Exercise prompt: Every line that holds the word "proline" needs to be copied from the data below.

[Entries taken from a collection]
------
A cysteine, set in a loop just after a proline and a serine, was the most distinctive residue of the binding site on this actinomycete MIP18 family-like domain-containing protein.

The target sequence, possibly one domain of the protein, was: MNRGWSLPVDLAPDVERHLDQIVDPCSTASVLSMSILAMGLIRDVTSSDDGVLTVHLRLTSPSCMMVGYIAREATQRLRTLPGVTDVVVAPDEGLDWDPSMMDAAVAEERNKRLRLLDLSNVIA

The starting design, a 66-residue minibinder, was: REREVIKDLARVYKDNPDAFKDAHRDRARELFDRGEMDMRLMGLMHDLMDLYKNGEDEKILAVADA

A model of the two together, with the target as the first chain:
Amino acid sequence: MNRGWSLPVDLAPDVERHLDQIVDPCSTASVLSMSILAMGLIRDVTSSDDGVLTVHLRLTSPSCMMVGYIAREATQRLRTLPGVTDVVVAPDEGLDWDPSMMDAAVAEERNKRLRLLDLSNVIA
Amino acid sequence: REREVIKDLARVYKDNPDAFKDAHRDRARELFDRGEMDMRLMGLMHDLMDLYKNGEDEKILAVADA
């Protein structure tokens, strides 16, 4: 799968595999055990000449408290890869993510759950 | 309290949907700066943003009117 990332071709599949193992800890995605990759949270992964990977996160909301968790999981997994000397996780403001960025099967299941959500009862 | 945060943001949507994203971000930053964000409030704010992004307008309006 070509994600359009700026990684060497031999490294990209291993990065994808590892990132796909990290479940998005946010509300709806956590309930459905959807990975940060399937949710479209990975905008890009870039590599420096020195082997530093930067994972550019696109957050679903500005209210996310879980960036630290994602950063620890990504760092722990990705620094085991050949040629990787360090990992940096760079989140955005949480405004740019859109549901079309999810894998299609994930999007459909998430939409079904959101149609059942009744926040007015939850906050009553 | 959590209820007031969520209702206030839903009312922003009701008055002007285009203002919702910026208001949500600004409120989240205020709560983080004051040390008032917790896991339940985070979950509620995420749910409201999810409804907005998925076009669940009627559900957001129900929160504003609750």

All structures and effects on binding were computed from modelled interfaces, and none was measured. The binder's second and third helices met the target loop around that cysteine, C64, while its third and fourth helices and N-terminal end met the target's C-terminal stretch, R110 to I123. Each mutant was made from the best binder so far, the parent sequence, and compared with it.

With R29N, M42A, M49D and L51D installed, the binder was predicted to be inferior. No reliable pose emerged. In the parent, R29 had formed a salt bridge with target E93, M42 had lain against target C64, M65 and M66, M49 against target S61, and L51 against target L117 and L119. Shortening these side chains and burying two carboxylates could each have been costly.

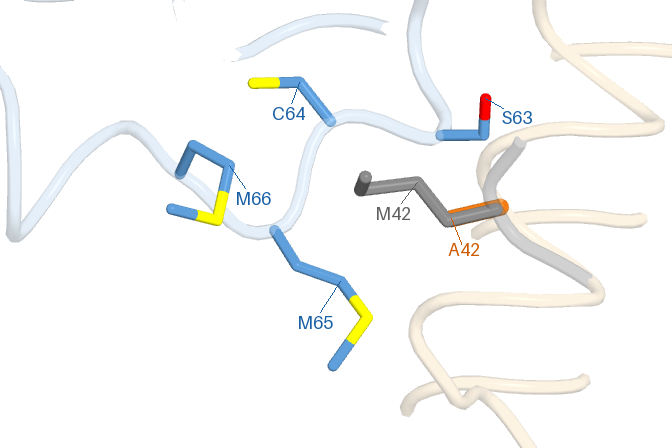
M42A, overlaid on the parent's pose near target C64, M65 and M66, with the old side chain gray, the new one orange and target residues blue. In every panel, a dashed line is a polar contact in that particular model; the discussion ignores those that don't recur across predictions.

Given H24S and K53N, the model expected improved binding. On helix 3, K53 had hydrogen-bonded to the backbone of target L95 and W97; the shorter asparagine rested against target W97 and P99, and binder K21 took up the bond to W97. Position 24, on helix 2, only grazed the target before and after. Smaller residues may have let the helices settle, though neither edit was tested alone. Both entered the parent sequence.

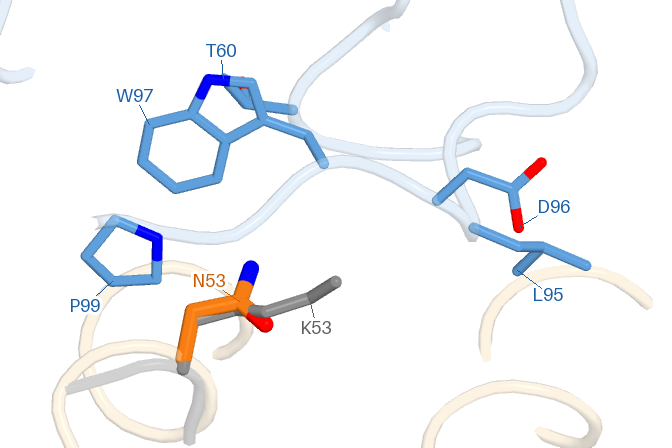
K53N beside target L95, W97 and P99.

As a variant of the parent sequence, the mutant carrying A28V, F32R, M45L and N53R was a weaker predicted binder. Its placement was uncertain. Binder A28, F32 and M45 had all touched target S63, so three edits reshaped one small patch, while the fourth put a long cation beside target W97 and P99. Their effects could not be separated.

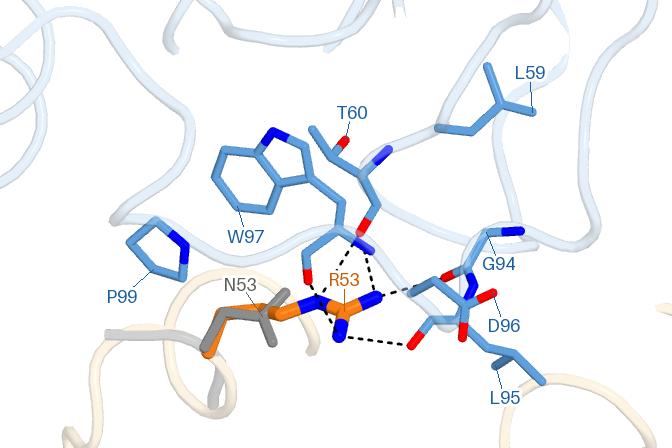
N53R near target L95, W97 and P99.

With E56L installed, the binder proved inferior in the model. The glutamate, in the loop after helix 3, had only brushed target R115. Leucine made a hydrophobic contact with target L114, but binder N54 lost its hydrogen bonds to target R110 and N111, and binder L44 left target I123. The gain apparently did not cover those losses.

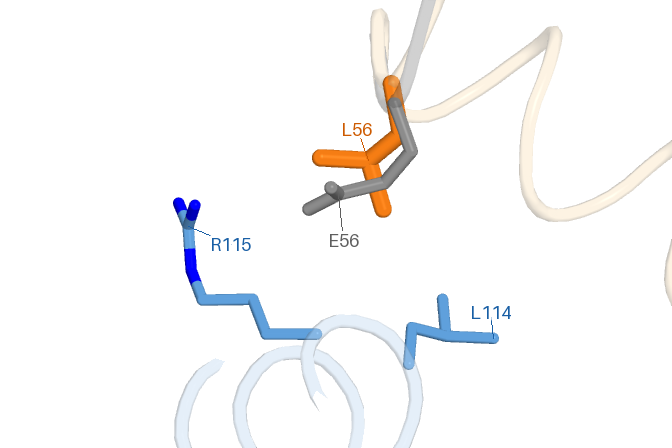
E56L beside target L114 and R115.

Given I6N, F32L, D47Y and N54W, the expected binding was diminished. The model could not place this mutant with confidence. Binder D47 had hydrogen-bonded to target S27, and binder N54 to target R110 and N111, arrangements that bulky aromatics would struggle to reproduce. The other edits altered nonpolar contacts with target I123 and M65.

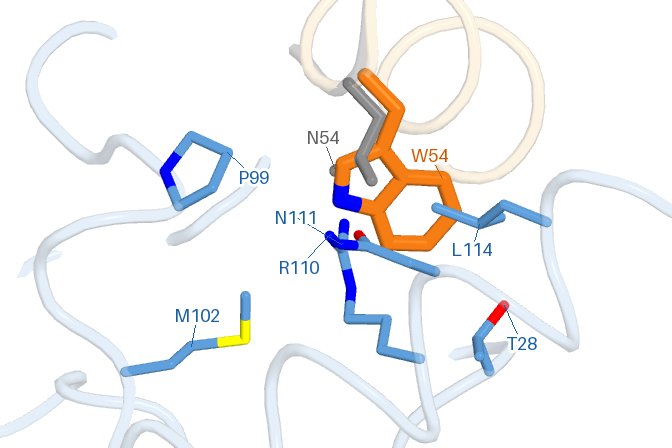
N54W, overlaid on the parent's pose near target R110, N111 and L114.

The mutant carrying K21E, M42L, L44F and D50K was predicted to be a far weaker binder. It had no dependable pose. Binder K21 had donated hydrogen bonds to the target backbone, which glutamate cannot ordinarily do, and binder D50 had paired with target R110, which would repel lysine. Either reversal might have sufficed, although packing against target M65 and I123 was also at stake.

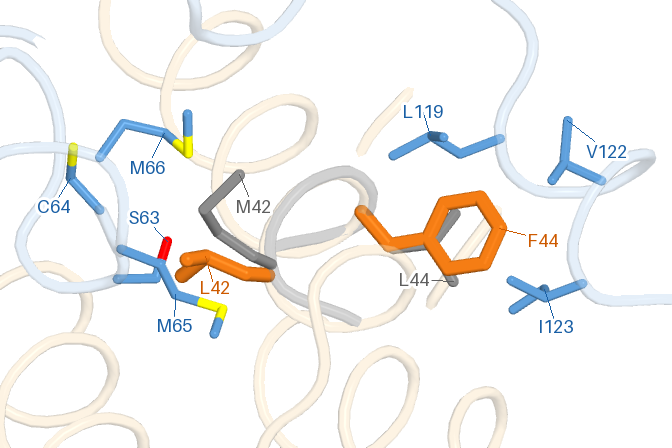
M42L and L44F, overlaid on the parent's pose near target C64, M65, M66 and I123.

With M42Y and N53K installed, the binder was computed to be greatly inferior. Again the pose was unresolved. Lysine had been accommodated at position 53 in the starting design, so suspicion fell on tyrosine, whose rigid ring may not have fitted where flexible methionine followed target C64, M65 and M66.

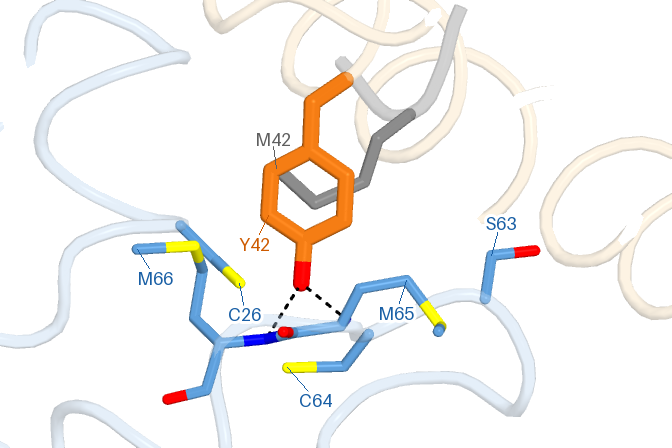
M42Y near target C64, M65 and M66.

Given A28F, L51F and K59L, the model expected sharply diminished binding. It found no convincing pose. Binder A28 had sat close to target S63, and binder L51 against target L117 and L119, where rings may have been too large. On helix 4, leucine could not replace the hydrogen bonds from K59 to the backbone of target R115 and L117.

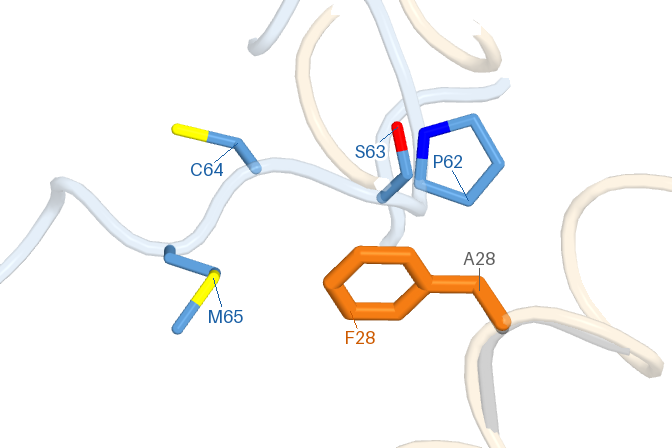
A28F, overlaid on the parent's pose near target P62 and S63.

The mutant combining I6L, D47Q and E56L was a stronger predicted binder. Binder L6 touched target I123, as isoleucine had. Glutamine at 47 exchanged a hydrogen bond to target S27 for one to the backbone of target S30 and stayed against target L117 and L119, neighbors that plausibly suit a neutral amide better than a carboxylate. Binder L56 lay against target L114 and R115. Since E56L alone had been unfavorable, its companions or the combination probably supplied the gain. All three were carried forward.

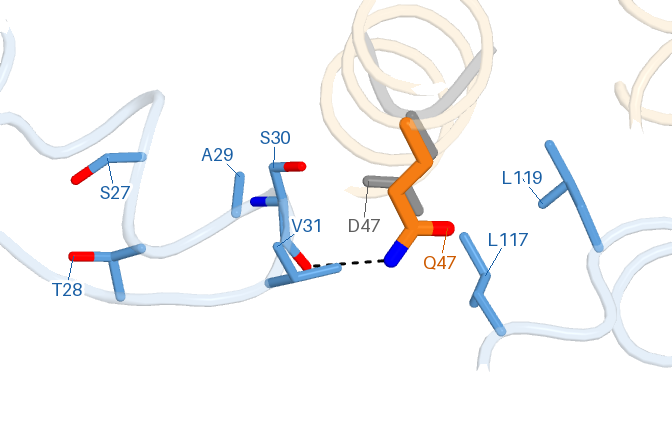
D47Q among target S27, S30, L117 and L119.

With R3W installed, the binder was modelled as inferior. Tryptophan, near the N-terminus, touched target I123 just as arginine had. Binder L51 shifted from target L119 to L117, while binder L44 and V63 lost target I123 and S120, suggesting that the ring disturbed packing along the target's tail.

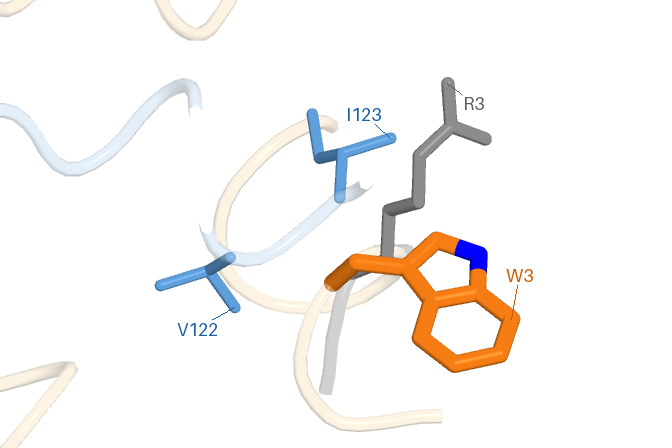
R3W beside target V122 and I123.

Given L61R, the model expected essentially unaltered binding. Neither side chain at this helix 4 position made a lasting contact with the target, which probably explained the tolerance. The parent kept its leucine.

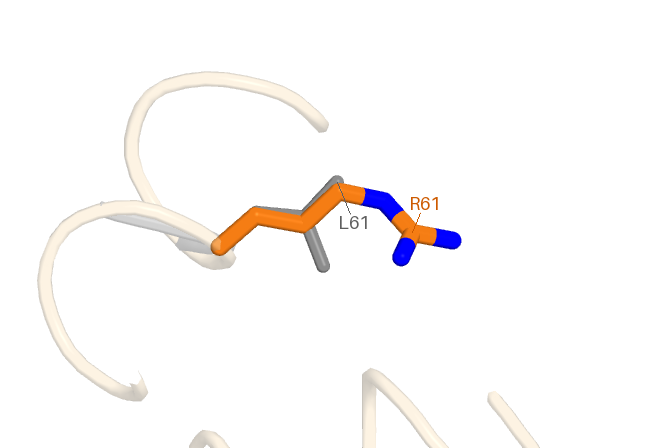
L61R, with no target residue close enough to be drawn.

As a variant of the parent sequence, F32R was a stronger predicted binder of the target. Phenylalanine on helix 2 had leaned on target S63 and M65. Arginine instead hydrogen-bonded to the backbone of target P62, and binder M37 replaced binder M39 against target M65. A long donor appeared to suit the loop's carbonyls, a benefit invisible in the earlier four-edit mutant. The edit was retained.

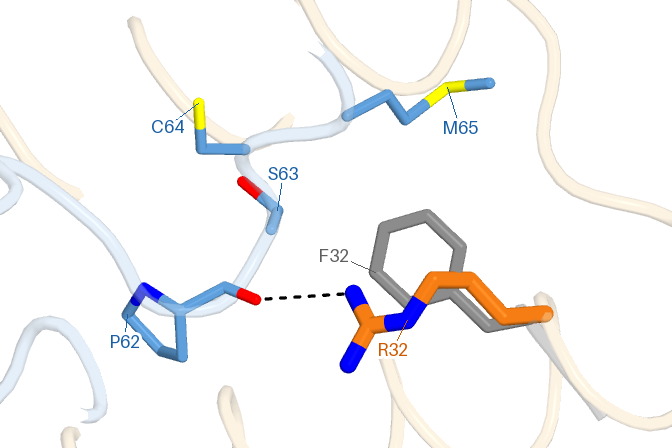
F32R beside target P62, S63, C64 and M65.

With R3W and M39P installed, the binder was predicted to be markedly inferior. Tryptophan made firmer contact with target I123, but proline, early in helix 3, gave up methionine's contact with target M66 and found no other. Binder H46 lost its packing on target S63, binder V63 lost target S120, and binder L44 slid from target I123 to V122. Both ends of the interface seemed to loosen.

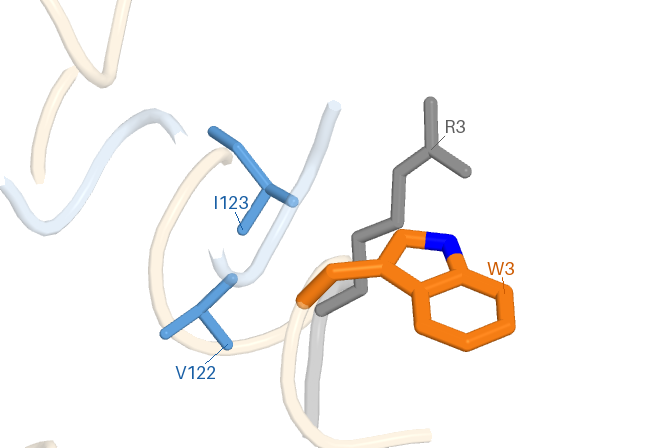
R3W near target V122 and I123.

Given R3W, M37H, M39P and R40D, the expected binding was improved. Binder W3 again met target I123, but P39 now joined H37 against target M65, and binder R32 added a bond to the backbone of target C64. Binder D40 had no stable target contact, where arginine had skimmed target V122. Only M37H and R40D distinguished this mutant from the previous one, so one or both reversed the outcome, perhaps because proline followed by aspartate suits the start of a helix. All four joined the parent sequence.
------
Solution to this task:
A cysteine, set in a loop just after a proline and a serine, was the most distinctive residue of the binding site on this actinomycete MIP18 family-like domain-containing protein.
With R3W and M39P installed, the binder was predicted to be markedly inferior. Tryptophan made firmer contact with target I123, but proline, early in helix 3, gave up methionine's contact with target M66 and found no other. Binder H46 lost its packing on target S63, binder V63 lost target S120, and binder L44 slid from target I123 to V122. Both ends of the interface seemed to loosen.
Given R3W, M37H, M39P and R40D, the expected binding was improved. Binder W3 again met target I123, but P39 now joined H37 against target M65, and binder R32 added a bond to the backbone of target C64. Binder D40 had no stable target contact, where arginine had skimmed target V122. Only M37H and R40D distinguished this mutant from the previous one, so one or both reversed the outcome, perhaps because proline followed by aspartate suits the start of a helix. All four joined the parent sequence.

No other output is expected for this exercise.